- **Your task**: From the records beneath, determine how many lines contain "histidine" and report only that figure.

- **Data to use**:
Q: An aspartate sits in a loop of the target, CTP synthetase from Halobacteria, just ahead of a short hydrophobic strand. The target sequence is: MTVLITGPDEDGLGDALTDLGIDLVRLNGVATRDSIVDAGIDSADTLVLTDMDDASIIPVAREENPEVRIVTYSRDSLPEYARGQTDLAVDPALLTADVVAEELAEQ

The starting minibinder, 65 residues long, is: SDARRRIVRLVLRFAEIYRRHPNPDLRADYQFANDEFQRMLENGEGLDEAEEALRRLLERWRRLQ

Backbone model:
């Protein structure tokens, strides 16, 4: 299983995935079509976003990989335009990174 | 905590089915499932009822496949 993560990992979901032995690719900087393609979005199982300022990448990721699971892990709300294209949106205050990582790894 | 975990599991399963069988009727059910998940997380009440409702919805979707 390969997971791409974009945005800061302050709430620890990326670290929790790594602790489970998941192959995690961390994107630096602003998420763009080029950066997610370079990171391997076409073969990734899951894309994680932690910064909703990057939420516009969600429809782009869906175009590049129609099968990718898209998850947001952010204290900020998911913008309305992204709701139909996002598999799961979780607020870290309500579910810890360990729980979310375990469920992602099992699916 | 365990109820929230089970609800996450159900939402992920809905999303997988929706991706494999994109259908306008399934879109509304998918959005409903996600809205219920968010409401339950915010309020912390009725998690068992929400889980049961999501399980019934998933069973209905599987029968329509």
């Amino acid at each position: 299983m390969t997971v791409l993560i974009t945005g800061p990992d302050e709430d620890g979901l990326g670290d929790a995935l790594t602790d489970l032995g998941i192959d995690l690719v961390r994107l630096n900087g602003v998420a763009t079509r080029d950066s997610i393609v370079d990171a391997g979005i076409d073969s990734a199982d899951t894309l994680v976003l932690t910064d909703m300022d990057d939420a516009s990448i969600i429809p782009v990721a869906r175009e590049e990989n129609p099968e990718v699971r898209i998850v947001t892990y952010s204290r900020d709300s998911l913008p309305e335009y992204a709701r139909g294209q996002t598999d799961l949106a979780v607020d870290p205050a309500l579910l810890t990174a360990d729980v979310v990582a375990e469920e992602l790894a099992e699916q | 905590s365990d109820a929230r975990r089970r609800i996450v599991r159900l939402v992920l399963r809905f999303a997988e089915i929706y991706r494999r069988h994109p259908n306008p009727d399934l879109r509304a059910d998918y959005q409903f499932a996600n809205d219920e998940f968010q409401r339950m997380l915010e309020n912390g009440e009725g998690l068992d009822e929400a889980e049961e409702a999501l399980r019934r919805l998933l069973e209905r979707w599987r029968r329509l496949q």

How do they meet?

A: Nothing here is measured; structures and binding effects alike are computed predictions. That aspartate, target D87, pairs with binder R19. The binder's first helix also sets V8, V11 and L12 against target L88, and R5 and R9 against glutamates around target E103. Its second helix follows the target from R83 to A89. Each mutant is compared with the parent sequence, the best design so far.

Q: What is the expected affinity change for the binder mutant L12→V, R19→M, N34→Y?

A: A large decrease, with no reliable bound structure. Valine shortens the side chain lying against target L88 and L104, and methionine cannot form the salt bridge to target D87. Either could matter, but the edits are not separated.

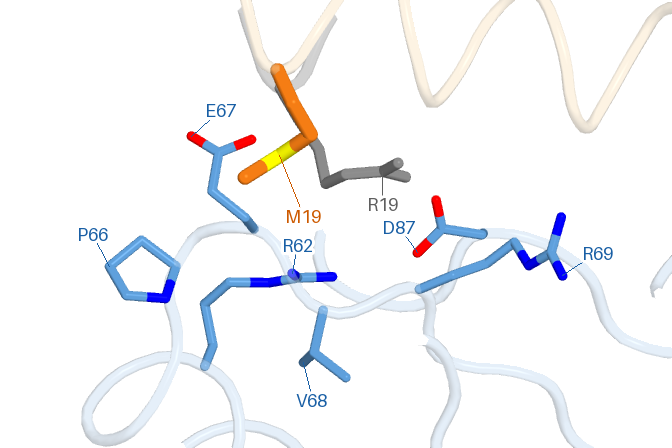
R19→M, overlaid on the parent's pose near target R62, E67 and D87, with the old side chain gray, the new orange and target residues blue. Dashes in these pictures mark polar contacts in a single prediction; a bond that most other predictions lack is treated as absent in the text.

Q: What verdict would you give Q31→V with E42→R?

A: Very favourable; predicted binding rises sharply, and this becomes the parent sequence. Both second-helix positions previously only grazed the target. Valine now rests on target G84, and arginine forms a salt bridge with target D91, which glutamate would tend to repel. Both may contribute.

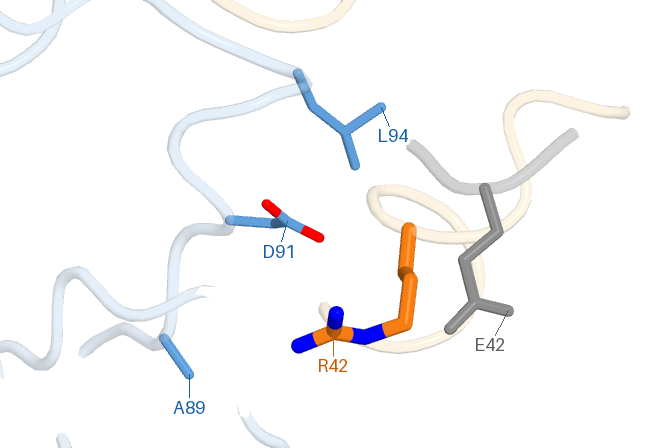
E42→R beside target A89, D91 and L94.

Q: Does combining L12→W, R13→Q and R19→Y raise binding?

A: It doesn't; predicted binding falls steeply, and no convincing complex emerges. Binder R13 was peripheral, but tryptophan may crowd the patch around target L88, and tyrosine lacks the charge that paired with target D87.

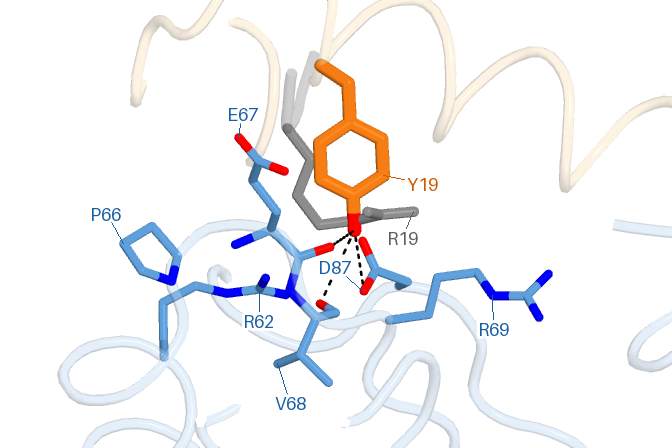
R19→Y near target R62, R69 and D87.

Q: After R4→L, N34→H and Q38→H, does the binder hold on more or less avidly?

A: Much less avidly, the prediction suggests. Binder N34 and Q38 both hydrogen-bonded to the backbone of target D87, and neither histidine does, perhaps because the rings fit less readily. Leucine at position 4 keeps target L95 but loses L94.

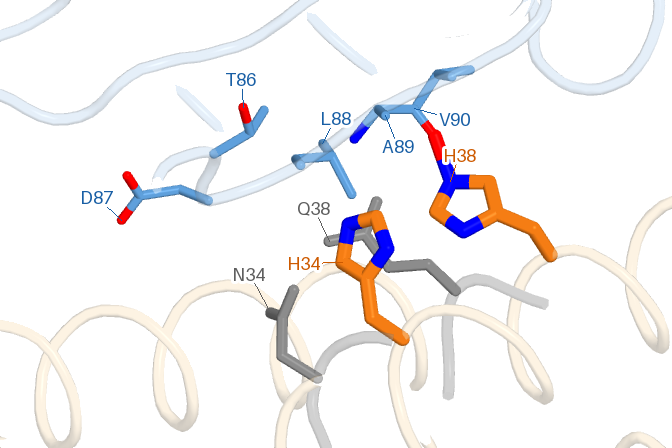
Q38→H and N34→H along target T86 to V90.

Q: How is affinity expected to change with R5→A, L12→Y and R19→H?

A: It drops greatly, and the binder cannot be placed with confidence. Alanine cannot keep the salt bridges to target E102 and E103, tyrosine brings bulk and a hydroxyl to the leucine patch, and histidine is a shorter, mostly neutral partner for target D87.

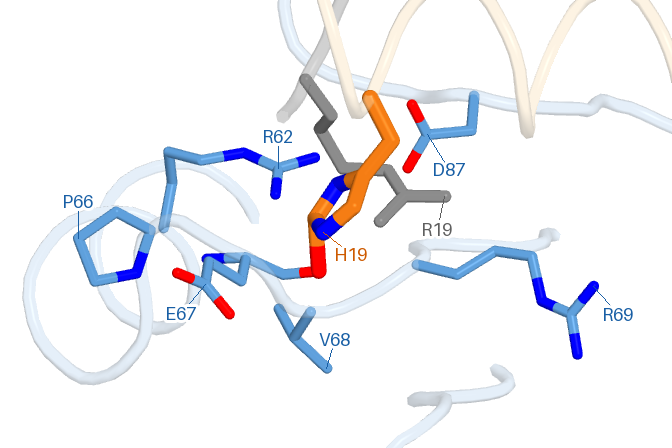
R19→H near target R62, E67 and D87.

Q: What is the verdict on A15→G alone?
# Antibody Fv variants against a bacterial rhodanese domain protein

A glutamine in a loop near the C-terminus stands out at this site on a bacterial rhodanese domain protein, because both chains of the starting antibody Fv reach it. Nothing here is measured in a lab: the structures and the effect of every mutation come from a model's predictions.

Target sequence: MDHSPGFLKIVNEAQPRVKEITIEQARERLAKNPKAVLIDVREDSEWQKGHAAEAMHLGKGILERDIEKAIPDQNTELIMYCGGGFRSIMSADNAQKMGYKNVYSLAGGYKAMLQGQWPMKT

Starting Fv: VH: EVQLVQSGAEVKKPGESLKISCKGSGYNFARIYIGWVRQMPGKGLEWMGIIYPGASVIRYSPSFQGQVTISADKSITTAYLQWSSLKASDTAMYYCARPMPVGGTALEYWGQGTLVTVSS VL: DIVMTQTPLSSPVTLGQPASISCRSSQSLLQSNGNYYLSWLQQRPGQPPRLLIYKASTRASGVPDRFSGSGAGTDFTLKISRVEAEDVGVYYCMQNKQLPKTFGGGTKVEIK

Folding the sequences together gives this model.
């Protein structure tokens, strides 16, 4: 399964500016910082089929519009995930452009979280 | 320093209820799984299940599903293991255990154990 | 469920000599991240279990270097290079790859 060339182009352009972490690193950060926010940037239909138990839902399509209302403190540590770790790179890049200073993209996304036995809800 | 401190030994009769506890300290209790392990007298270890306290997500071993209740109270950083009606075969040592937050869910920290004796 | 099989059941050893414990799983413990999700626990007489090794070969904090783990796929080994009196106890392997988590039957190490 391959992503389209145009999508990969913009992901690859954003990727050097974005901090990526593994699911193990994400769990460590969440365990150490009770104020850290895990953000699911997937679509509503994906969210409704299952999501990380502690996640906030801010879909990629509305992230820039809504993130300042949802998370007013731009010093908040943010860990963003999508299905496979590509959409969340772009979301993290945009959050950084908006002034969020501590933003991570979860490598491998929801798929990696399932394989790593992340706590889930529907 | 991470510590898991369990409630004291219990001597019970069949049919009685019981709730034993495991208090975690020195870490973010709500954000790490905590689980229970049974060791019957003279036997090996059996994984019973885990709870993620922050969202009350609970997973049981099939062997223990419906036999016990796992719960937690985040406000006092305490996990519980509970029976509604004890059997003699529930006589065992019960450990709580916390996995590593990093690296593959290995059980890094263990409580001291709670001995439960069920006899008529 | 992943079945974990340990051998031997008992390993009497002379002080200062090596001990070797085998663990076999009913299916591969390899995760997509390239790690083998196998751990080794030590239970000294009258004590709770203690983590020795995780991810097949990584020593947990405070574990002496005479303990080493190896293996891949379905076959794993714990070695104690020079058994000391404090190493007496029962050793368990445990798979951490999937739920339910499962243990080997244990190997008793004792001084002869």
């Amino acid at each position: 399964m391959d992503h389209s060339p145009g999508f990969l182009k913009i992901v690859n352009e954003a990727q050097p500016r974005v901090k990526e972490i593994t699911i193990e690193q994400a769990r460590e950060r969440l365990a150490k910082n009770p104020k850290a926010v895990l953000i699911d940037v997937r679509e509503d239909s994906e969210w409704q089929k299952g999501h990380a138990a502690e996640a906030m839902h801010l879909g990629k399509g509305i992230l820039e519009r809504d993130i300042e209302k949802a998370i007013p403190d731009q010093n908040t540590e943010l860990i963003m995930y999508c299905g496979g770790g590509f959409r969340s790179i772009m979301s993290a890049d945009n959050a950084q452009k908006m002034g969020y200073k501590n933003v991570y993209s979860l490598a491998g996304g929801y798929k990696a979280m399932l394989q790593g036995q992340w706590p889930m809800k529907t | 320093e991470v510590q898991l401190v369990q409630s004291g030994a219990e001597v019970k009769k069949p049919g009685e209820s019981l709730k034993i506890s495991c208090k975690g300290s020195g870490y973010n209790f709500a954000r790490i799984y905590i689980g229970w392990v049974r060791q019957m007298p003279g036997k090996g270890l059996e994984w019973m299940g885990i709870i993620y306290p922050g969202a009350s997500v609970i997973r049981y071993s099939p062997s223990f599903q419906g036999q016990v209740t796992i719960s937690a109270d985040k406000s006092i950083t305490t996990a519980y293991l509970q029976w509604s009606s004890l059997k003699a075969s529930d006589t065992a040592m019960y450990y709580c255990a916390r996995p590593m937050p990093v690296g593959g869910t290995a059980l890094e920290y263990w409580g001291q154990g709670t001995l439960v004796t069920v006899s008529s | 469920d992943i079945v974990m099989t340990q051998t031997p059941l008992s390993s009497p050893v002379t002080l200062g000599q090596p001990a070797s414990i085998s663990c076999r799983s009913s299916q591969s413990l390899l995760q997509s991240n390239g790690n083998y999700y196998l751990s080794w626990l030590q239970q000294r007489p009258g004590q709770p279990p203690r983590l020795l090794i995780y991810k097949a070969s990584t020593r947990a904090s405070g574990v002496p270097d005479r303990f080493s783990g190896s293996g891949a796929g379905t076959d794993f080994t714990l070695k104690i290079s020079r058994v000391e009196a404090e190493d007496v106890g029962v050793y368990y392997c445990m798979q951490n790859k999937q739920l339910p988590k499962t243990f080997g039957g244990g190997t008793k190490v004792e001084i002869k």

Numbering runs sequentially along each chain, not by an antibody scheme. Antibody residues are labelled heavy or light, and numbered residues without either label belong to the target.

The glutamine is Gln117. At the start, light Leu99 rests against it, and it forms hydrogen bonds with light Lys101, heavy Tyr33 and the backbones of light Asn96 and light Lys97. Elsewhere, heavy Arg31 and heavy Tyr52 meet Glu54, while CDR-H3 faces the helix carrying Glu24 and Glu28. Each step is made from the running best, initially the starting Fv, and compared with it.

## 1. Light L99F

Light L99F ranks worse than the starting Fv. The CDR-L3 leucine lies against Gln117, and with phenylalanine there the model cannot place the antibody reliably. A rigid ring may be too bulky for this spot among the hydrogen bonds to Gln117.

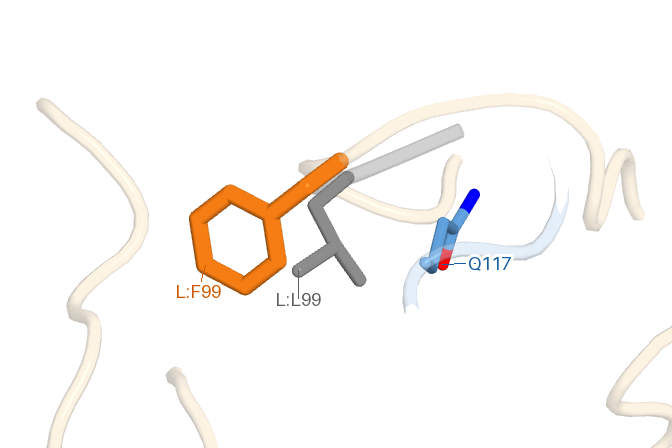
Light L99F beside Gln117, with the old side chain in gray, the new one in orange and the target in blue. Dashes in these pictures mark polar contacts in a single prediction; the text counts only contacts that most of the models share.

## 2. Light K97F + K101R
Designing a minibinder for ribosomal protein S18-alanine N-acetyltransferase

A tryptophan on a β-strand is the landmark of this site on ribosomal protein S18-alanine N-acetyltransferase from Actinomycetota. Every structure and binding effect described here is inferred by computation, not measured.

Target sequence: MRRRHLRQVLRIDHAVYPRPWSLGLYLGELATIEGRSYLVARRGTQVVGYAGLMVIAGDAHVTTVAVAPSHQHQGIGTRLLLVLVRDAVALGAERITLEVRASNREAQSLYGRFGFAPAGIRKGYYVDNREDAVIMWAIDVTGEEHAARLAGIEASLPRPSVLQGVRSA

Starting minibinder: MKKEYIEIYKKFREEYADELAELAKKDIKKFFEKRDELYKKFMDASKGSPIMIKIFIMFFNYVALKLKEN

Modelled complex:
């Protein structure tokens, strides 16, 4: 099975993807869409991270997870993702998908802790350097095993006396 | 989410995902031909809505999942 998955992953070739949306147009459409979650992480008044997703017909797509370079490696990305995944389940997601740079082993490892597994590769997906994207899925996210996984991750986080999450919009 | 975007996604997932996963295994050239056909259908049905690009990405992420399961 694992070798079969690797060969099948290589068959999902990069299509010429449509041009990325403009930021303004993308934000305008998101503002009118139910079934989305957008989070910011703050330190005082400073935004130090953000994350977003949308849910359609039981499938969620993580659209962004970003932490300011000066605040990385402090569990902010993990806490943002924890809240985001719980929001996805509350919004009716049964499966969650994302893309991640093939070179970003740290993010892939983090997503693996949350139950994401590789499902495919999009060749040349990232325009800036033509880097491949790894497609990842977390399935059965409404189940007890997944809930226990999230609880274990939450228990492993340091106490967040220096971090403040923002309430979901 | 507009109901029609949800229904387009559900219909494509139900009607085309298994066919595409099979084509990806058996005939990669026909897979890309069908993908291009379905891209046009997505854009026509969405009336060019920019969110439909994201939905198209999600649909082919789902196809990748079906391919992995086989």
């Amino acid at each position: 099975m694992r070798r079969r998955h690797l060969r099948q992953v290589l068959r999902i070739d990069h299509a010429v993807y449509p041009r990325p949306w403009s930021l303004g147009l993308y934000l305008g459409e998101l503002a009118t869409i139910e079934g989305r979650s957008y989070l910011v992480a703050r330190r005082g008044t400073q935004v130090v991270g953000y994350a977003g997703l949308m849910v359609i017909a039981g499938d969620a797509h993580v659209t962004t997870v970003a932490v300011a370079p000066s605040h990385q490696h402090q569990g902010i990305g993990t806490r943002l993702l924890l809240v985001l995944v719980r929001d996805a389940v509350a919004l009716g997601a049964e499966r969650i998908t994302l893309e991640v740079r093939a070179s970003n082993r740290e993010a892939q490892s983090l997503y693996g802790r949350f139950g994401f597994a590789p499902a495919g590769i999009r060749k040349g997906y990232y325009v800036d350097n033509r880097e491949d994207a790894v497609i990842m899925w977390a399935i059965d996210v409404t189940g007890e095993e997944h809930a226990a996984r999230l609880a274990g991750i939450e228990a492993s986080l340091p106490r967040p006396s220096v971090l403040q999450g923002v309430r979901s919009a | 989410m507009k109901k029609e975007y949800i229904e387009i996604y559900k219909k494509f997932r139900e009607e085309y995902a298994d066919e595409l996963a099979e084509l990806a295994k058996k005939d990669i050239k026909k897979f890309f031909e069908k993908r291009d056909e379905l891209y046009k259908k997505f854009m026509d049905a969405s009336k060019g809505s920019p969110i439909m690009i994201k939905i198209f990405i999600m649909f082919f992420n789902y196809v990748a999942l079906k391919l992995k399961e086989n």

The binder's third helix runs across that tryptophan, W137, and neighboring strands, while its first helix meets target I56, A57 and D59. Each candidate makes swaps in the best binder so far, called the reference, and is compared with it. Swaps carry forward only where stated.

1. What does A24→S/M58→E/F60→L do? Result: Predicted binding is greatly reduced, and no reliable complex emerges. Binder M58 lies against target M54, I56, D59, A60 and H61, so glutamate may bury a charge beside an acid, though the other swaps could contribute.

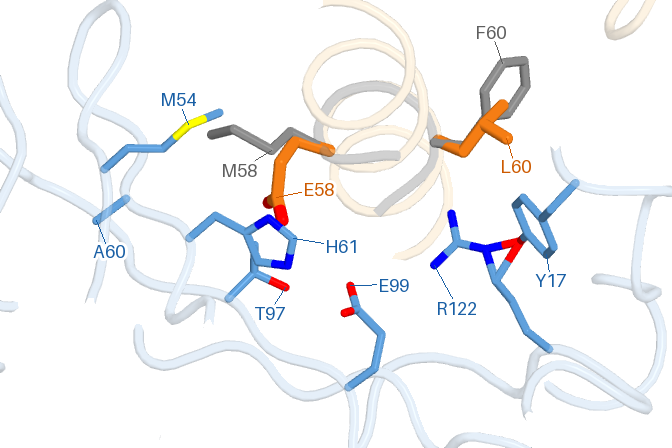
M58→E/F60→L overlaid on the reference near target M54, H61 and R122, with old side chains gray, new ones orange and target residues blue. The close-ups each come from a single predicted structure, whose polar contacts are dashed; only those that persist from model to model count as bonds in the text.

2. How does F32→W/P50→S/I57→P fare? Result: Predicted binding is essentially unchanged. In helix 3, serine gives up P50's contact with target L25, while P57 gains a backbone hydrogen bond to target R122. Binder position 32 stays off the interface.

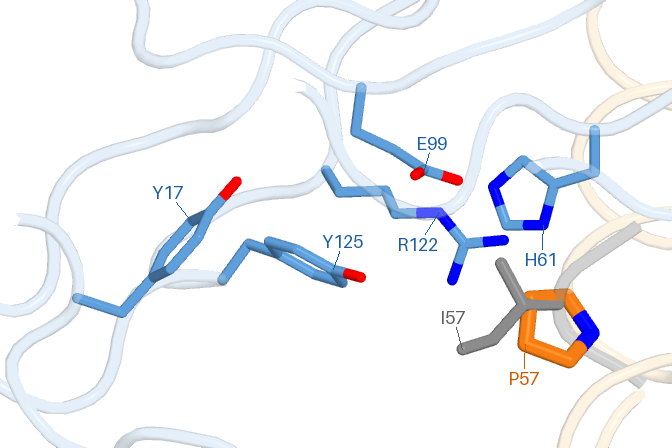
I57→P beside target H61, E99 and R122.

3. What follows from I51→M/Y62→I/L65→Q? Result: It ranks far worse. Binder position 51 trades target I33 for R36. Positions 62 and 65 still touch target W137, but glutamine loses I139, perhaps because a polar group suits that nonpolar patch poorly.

- **Answer area**: 2